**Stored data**
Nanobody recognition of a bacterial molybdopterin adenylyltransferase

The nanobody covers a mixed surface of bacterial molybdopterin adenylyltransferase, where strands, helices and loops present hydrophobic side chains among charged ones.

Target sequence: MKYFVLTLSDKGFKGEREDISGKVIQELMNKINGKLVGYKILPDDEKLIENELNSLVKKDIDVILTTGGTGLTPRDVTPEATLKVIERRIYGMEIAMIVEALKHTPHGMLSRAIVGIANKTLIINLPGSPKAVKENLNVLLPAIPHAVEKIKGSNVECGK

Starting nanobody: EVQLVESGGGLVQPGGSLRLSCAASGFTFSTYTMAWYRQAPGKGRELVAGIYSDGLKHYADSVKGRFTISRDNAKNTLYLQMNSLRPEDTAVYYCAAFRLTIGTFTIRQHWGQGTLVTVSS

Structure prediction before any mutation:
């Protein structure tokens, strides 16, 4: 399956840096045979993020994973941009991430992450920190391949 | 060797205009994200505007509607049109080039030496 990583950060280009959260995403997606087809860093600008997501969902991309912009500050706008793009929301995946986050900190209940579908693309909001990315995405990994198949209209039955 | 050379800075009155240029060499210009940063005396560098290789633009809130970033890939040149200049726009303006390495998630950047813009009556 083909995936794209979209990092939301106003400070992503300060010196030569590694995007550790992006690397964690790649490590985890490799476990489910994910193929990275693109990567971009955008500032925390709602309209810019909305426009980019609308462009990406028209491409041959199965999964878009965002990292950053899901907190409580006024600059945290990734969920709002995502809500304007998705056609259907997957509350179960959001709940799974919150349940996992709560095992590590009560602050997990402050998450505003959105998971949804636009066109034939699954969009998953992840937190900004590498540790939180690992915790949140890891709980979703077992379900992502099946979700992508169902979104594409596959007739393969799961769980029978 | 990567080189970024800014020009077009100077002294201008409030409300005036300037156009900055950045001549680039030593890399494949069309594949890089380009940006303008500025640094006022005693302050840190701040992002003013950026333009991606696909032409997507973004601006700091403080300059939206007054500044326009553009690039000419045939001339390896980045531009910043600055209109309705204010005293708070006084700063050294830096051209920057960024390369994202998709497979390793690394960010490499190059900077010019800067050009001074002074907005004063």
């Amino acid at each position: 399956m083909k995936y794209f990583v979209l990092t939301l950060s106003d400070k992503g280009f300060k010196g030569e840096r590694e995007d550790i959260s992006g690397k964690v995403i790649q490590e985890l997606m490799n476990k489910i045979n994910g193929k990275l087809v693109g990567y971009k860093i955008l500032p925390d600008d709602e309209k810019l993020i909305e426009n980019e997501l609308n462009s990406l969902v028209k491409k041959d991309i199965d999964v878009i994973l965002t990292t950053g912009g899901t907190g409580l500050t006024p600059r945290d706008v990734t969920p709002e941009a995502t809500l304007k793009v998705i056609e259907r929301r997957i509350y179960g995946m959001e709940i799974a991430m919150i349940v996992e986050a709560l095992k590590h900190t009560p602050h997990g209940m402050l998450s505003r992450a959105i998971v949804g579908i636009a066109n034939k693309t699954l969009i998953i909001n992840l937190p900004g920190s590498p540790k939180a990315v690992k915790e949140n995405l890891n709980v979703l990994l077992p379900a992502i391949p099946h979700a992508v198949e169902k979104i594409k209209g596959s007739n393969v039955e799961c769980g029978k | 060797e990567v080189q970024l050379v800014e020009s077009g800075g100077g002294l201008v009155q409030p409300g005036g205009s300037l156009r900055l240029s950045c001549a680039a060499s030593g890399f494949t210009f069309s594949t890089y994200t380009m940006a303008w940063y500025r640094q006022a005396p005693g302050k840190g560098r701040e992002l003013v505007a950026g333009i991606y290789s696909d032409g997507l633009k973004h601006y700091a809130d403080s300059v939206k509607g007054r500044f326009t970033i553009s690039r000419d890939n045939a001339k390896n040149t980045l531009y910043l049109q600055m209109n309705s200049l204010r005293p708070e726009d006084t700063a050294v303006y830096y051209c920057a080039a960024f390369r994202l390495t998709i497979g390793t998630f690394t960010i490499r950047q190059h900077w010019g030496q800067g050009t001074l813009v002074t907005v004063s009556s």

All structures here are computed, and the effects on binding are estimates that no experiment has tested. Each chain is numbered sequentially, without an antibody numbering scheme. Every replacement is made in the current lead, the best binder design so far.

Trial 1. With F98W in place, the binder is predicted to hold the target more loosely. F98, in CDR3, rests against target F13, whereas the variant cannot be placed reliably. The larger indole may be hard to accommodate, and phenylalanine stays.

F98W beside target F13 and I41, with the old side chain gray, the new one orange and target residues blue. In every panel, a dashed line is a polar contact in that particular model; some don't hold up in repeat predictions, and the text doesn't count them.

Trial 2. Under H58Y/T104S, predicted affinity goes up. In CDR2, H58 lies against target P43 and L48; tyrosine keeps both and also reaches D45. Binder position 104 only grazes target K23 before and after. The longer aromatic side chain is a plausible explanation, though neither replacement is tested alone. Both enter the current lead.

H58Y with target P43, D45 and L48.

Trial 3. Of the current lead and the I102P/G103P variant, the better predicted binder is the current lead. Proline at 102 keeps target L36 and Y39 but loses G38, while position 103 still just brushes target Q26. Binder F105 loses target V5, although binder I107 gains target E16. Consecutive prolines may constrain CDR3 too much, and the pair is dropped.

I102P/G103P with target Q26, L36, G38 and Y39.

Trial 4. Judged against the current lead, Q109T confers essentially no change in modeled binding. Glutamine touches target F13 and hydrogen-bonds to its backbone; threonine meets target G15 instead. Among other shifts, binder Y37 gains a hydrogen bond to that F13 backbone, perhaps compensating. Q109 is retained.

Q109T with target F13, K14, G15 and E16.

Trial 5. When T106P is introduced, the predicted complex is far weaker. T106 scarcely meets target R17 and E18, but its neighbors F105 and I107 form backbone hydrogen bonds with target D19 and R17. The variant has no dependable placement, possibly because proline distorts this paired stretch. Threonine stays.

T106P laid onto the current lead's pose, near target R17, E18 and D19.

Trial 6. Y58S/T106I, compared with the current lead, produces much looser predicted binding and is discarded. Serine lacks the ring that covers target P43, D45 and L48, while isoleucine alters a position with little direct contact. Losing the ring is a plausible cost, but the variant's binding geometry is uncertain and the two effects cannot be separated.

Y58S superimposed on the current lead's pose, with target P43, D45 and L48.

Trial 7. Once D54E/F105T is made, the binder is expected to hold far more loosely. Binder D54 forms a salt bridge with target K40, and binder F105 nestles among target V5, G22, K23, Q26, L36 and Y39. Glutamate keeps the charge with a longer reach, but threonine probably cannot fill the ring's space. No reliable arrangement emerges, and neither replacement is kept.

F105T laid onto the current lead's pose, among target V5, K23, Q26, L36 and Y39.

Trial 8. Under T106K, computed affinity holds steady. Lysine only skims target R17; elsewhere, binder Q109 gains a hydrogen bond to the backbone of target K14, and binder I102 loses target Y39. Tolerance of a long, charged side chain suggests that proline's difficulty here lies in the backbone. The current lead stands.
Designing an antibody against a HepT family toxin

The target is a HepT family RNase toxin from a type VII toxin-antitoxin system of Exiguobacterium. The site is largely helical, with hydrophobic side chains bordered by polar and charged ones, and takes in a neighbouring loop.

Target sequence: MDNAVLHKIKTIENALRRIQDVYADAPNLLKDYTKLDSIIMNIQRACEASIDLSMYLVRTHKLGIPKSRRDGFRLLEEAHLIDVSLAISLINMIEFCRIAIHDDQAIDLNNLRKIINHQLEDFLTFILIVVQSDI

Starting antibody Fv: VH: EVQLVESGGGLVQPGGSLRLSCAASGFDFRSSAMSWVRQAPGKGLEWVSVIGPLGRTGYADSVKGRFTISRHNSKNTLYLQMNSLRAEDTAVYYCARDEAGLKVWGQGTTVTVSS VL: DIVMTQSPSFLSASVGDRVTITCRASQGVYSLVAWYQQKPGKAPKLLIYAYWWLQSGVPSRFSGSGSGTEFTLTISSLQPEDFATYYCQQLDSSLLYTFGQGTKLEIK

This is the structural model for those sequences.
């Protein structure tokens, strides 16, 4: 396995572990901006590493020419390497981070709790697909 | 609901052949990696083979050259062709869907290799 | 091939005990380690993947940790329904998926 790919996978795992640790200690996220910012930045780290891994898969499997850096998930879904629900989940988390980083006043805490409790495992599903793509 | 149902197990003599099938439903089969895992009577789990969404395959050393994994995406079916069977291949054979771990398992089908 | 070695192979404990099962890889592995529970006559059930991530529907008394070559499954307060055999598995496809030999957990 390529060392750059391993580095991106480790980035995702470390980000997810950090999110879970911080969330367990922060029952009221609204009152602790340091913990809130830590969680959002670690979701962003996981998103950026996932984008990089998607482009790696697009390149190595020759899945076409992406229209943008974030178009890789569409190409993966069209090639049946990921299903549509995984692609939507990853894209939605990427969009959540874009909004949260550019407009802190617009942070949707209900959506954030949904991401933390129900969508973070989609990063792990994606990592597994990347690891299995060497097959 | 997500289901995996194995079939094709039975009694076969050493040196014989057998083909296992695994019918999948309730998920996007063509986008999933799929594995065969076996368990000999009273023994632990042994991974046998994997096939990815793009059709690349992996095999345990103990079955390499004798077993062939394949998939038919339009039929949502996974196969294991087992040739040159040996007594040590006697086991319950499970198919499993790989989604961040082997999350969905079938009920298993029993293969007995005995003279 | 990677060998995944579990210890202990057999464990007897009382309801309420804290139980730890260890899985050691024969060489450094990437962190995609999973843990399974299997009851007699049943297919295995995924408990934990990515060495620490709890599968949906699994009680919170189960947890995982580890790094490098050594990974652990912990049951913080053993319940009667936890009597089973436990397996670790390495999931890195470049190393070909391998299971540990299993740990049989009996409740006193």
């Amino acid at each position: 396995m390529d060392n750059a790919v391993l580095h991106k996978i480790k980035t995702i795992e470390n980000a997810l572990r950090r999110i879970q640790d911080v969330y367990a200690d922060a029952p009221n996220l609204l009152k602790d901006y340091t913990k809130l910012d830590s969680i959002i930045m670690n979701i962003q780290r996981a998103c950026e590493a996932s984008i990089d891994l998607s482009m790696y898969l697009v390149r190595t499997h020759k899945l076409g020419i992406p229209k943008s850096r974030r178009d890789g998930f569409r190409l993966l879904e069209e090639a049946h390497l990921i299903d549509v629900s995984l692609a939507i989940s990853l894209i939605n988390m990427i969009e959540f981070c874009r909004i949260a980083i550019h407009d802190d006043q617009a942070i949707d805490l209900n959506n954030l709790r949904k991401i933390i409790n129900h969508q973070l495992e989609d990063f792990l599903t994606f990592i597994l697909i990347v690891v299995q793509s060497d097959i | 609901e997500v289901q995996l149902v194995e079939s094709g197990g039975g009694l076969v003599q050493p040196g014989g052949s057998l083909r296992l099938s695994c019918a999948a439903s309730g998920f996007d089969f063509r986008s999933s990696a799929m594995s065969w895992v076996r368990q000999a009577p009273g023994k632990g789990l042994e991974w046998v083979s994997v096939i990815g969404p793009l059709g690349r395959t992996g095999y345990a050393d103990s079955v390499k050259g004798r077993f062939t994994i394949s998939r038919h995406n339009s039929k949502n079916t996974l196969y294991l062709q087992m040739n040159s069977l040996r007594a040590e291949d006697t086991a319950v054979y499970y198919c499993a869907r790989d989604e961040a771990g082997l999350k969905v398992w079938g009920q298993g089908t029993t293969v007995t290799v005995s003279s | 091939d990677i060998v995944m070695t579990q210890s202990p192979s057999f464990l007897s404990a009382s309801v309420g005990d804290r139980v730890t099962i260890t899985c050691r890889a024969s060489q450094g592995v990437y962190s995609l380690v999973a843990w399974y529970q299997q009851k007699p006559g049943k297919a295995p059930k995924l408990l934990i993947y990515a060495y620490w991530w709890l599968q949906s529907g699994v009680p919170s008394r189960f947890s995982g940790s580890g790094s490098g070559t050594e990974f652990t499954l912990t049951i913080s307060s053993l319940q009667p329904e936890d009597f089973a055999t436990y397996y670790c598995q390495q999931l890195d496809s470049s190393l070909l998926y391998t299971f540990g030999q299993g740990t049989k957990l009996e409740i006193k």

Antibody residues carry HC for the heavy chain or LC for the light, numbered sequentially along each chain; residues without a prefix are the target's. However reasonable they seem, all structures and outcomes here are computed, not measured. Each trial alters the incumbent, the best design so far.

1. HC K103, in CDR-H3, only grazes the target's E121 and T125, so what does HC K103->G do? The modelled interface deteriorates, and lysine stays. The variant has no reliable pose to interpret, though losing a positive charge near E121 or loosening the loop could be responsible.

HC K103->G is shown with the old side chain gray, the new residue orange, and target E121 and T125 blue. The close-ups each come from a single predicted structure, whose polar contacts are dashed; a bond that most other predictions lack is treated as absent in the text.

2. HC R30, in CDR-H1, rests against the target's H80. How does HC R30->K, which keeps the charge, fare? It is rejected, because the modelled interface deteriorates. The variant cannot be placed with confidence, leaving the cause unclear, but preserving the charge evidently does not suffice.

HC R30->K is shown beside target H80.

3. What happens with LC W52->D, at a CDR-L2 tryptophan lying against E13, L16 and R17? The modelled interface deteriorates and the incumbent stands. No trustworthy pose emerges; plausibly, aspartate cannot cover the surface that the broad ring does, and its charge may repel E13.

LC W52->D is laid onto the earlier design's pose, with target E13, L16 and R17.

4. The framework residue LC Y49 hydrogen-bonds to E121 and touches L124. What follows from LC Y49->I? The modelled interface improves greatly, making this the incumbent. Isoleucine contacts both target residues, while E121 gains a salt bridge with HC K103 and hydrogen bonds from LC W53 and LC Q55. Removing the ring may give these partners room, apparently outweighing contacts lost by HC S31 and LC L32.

**Aim of the exercise**
Out of the data above, give again only the lines starting at the one holding "Trial 8. Under" and ending at the one holding "The target is", unchanged.

**Answer to the exercise**
Trial 8. Under T106K, computed affinity holds steady. Lysine only skims target R17; elsewhere, binder Q109 gains a hydrogen bond to the backbone of target K14, and binder I102 loses target Y39. Tolerance of a long, charged side chain suggests that proline's difficulty here lies in the backbone. The current lead stands.
Designing an antibody against a HepT family toxin

The target is a HepT family RNase toxin from a type VII toxin-antitoxin system of Exiguobacterium. The site is largely helical, with hydrophobic side chains bordered by polar and charged ones, and takes in a neighbouring loop.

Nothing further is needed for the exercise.